In 1968, the McGovern-Fraser Commission altered the power dynamic of the electoral system. The advent and spread of primary elections may have empowered the voting public at the expense of party leaders, but it also changed the types of candidates preferred for nomination. Since primary voters tend to be demographically unrepresentative of the larger electorate (and some closed primaries exclude non-partisans from participating), successful nominees usually resemble primary voters’ likeness.
The ideal nominee, therefore, is one who has the durability and charisma to survive the protracted yearlong nomination process, has the outward projection of erudition, demonstrates an intense and visible sense of patriotism, and so forth. Even though people rave about the comparative advantages of multilingualism in searching for a job in today’s global economy, nowhere on the list of qualifications is the presidential nominee expected to be fluent in a language other than English.
This is, of course, to be expected, since only 14 percent of Americans can claim fluency in conventional Spanish, with other languages lagging way behind. We are very much an insular country and thus, the President’s relation to non-English-speaking Americans and immigrants (those who generally cannot vote to begin with), or even to delegates of foreign countries with whom the U.S. maintains relations, is not a priority.
Those who deviate from this pattern have suffered at least temporary setbacks. During last year’s Republican primary, Mitt Romney and Jon Huntsman were criticized for their abilities to speak French and Mandarin, respectively, and were viewed by some Republican primary voters as less patriotic than their opponents. In 2004, Democratic nominee John Kerry’s fluency in French, which had hitherto been a campaign secret, was revealed when prompted at a campaign rally, leading some in the media to believe it would cost him.

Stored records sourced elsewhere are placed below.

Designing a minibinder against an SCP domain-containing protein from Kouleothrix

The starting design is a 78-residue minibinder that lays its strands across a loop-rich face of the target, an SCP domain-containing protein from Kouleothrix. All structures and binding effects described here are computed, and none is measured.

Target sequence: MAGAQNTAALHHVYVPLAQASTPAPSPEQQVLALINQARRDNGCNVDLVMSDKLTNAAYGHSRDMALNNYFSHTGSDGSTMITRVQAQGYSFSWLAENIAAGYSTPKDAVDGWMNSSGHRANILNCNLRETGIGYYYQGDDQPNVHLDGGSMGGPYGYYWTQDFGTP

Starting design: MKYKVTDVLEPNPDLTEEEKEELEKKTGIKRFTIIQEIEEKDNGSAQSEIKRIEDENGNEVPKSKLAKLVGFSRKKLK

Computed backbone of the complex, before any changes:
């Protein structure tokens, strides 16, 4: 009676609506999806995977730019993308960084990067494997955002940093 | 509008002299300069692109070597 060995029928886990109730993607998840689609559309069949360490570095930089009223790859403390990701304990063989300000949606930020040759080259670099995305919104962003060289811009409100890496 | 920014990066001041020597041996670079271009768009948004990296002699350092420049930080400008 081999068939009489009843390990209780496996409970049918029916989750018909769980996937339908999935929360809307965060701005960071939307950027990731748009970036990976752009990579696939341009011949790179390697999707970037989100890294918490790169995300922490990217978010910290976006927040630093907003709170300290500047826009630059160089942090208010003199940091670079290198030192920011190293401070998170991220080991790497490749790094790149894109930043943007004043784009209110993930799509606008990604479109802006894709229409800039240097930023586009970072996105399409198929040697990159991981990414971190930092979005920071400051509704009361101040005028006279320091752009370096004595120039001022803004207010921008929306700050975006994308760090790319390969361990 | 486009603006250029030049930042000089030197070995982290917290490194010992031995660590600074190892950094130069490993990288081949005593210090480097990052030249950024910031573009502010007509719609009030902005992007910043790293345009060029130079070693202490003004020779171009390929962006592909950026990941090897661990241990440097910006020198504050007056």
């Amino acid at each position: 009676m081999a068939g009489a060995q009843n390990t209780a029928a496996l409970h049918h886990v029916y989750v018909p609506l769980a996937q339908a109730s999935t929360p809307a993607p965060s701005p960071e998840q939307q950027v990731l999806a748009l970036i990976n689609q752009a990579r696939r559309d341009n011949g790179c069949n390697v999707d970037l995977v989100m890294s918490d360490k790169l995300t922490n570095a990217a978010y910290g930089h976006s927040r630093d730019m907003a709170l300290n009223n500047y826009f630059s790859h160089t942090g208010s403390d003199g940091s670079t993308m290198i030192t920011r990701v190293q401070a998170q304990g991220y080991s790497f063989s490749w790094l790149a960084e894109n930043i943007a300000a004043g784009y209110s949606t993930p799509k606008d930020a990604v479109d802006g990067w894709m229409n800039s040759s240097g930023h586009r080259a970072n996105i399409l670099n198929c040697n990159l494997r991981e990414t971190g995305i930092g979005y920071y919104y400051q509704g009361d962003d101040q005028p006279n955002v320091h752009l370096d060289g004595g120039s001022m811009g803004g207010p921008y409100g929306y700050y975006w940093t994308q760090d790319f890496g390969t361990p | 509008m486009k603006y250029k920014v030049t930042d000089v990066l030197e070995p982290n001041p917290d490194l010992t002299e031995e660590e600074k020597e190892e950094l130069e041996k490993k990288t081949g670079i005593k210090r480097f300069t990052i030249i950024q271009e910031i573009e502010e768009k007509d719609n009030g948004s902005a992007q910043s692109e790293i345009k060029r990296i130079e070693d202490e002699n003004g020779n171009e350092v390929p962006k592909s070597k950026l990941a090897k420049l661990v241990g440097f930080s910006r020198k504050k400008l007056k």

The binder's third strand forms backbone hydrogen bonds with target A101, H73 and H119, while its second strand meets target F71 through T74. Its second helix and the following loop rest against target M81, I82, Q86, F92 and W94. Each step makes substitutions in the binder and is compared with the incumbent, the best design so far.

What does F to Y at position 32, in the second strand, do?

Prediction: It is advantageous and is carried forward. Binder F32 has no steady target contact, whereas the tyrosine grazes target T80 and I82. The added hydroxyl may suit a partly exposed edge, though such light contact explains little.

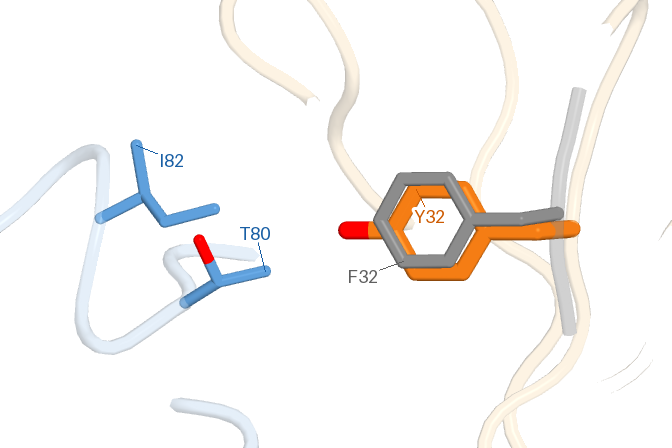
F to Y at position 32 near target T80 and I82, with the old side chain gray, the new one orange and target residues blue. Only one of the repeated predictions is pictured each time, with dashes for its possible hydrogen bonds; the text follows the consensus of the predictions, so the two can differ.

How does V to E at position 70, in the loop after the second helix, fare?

Perhaps today’s electoral set-up helps to explain why the United States has not had a President fluent in a language other than English since Franklin D. Roosevelt (French and German) in 1945, before McGovern-Fraser.

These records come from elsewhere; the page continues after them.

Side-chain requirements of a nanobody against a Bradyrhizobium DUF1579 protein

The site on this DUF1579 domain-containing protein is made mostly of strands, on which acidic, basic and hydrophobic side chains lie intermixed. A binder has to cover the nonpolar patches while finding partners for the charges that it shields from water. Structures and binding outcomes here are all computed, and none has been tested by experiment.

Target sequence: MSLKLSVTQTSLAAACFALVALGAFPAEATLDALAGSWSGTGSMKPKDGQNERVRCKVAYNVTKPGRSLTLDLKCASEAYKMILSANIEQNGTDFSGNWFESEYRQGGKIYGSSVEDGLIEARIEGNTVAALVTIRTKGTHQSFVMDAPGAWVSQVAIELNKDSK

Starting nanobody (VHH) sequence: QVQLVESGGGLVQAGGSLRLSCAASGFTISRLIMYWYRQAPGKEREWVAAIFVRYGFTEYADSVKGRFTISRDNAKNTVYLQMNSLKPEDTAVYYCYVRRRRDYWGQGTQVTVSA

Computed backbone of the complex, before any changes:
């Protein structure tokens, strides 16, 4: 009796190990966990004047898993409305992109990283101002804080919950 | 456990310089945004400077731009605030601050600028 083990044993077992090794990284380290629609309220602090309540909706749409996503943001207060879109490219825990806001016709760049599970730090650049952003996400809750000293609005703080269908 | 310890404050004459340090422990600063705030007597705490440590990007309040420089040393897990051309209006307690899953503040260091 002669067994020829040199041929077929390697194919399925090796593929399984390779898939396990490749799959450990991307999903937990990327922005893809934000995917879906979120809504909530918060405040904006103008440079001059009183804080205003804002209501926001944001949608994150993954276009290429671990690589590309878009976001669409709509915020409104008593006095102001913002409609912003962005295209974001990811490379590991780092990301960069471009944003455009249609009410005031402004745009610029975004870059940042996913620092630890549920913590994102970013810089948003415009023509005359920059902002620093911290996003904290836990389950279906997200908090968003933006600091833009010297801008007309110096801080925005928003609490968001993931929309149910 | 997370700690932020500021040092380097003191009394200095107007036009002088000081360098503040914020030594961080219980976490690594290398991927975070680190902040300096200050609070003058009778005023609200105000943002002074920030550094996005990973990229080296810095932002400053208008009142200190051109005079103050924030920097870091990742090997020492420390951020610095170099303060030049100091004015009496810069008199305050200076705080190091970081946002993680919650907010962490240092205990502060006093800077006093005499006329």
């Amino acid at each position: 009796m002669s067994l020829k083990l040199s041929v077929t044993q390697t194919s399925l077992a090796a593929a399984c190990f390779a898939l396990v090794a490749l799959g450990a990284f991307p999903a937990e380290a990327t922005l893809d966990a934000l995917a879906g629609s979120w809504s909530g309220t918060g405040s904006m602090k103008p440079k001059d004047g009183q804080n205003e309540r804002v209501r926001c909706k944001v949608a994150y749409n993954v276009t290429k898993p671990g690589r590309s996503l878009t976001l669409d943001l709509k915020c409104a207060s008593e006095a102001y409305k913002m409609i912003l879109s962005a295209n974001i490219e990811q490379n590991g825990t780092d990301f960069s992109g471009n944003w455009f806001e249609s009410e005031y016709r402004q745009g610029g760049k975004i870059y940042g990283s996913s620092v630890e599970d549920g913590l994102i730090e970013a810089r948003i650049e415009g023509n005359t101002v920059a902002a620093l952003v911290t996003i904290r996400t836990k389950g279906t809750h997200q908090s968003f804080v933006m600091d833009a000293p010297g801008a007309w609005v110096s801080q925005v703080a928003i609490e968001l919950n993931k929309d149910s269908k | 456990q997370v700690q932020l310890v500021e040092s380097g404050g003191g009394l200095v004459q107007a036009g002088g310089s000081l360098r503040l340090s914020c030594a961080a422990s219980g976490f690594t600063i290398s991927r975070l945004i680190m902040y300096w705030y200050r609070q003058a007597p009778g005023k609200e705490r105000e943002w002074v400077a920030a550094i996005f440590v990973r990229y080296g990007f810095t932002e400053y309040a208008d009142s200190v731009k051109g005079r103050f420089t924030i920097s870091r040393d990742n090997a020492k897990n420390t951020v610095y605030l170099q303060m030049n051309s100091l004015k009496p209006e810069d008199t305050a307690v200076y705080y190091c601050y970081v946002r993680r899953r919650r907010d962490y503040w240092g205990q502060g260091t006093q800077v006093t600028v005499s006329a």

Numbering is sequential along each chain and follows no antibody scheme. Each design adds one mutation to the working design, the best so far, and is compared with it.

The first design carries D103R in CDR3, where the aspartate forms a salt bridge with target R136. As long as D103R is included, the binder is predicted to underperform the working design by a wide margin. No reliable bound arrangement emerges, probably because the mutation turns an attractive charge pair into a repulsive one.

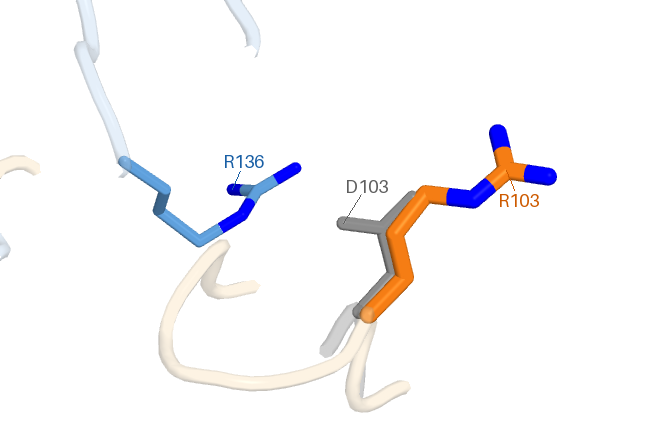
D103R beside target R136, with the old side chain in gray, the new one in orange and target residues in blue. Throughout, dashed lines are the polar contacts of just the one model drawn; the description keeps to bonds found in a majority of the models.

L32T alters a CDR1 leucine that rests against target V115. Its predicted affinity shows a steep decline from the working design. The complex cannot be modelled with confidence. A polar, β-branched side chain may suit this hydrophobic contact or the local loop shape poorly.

The Comparative Perspective
Naturally, American exceptionalism is alive and well today. Just as the U.S. Dollar is the reserve currency of the world, English has become the reserve language of the world, spoken as the official language of more countries than any other in the world. Every nation has an army of translators fluent in as many languages as there are countries who serve as the conduits of foreign policy exchanges.
The U.S.’s superpower status and relative geographic isolation from Europe, Asia, and Africa, however, do not mean it operates in a vacuum when it comes to foreign policy – the rules of engagement remain the same.

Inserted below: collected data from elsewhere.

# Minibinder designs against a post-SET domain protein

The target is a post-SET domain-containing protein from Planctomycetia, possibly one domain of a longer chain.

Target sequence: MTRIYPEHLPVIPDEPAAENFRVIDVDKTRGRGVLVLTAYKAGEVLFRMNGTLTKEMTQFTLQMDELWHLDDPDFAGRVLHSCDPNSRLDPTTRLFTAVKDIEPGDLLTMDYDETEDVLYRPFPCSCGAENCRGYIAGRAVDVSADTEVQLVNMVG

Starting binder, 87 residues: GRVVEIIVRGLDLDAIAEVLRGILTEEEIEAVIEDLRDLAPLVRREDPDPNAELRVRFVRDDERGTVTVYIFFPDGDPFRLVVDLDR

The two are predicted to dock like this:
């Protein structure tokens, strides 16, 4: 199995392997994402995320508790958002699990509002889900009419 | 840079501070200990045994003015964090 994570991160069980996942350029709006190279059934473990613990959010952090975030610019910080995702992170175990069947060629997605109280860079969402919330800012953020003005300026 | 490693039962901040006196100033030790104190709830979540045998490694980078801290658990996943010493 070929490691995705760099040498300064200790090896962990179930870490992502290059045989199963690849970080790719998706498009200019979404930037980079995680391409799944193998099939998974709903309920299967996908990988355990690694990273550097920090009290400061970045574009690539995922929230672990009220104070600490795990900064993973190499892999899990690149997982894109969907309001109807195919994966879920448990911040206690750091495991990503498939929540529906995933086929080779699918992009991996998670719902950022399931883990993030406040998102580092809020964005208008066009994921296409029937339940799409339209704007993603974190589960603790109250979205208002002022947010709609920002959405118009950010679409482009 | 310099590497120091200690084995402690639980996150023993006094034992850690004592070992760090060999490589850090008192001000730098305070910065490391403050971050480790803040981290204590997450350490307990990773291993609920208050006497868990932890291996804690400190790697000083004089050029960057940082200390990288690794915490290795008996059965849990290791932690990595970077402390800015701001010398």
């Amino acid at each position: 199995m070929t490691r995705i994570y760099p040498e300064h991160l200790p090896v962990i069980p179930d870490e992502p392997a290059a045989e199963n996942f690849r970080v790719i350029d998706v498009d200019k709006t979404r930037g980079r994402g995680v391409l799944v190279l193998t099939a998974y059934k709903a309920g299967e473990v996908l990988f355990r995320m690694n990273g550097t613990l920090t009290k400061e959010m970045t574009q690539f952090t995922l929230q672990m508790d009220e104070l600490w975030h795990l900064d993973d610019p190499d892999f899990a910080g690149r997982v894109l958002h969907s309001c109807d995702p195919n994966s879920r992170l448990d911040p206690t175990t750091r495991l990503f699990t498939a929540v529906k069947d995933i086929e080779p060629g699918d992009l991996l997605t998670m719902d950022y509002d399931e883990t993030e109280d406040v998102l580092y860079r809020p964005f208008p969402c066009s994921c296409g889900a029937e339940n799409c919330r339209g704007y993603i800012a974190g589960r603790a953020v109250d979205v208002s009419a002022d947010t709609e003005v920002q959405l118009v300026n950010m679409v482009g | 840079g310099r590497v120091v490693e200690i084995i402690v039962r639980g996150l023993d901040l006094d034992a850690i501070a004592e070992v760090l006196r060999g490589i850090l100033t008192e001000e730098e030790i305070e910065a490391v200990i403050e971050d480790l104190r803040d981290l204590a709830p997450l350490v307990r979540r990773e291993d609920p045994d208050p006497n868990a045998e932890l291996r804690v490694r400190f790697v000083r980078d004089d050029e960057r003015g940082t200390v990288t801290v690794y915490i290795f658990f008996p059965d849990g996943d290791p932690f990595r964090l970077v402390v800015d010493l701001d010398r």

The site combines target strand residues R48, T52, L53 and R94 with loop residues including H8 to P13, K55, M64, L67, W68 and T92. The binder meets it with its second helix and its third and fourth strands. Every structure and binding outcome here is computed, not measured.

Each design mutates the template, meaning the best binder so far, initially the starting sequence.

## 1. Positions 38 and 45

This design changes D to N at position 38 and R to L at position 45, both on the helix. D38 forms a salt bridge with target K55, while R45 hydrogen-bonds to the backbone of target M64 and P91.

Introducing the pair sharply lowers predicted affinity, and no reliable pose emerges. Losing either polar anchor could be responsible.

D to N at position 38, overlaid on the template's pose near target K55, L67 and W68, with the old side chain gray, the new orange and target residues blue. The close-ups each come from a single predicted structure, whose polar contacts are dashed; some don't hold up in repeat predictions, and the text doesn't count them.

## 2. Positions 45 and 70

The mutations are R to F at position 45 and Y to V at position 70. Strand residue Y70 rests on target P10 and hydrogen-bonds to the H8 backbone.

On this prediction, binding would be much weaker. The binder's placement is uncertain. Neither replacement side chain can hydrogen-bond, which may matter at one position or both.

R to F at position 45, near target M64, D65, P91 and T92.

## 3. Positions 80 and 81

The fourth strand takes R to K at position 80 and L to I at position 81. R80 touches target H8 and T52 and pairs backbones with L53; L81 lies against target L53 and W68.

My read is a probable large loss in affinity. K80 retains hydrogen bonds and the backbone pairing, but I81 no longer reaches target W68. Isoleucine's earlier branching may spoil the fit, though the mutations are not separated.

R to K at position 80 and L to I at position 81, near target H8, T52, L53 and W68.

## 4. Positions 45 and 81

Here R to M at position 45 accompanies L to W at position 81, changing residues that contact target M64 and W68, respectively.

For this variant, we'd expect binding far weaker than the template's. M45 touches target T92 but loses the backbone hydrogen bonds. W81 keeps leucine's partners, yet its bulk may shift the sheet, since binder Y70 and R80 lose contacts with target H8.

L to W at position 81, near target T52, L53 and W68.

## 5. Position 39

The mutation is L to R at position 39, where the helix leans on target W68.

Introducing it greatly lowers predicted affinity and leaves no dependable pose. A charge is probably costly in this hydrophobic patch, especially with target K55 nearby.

The leaders of the G8 countries, the top eight economies in the world today, do not rest on their laurels as a pretext to remain insular. Instead, they carry out their business in a variety of languages embracing the diverse tongues of their native country, as well as the surrounding international community. And the multilingual impulse is widespread through their government leadership. For example, even though British Prime Minister David Cameron is like President Obama in being nothing more than an Anglophone, Deputy Prime Minister Nick Clegg speaks five languages fluently.
In an age of rapid translation, why does any of this matter?
As any linguist will tell you, understanding the literal meaning of a word through translation is one thing, but appreciating another culture and frame of mind is quite another and has broad ramifications on policy decisions. One need look no further than to the cordial relations between former Prime Ministers Tony Blair and Nicolas Sarkozy, mediated through the French language, to see the benefits of cultural concordance and mutual understanding.
More than international positioning, however, a U.S. president with multilingual faculties would provide symbolic leadership domestically, as well. Aside from the obvious boon it would be to claiming authority on issues like immigration, the American education system stands to benefit from top-down leadership. According to the Center for Implied Linguistics, the percentage of U.S. middle schools offering foreign language instruction fell from 75 percent to 58 percent between 1997 and 2008 – and that was before the Great Recession. The President has the power to set priorities from the top and demonstrate the opportunities made possible by a multilingual background.
The United States may be exceptional in every respect, but that does not mean it has to remain ignorant of the world around it either.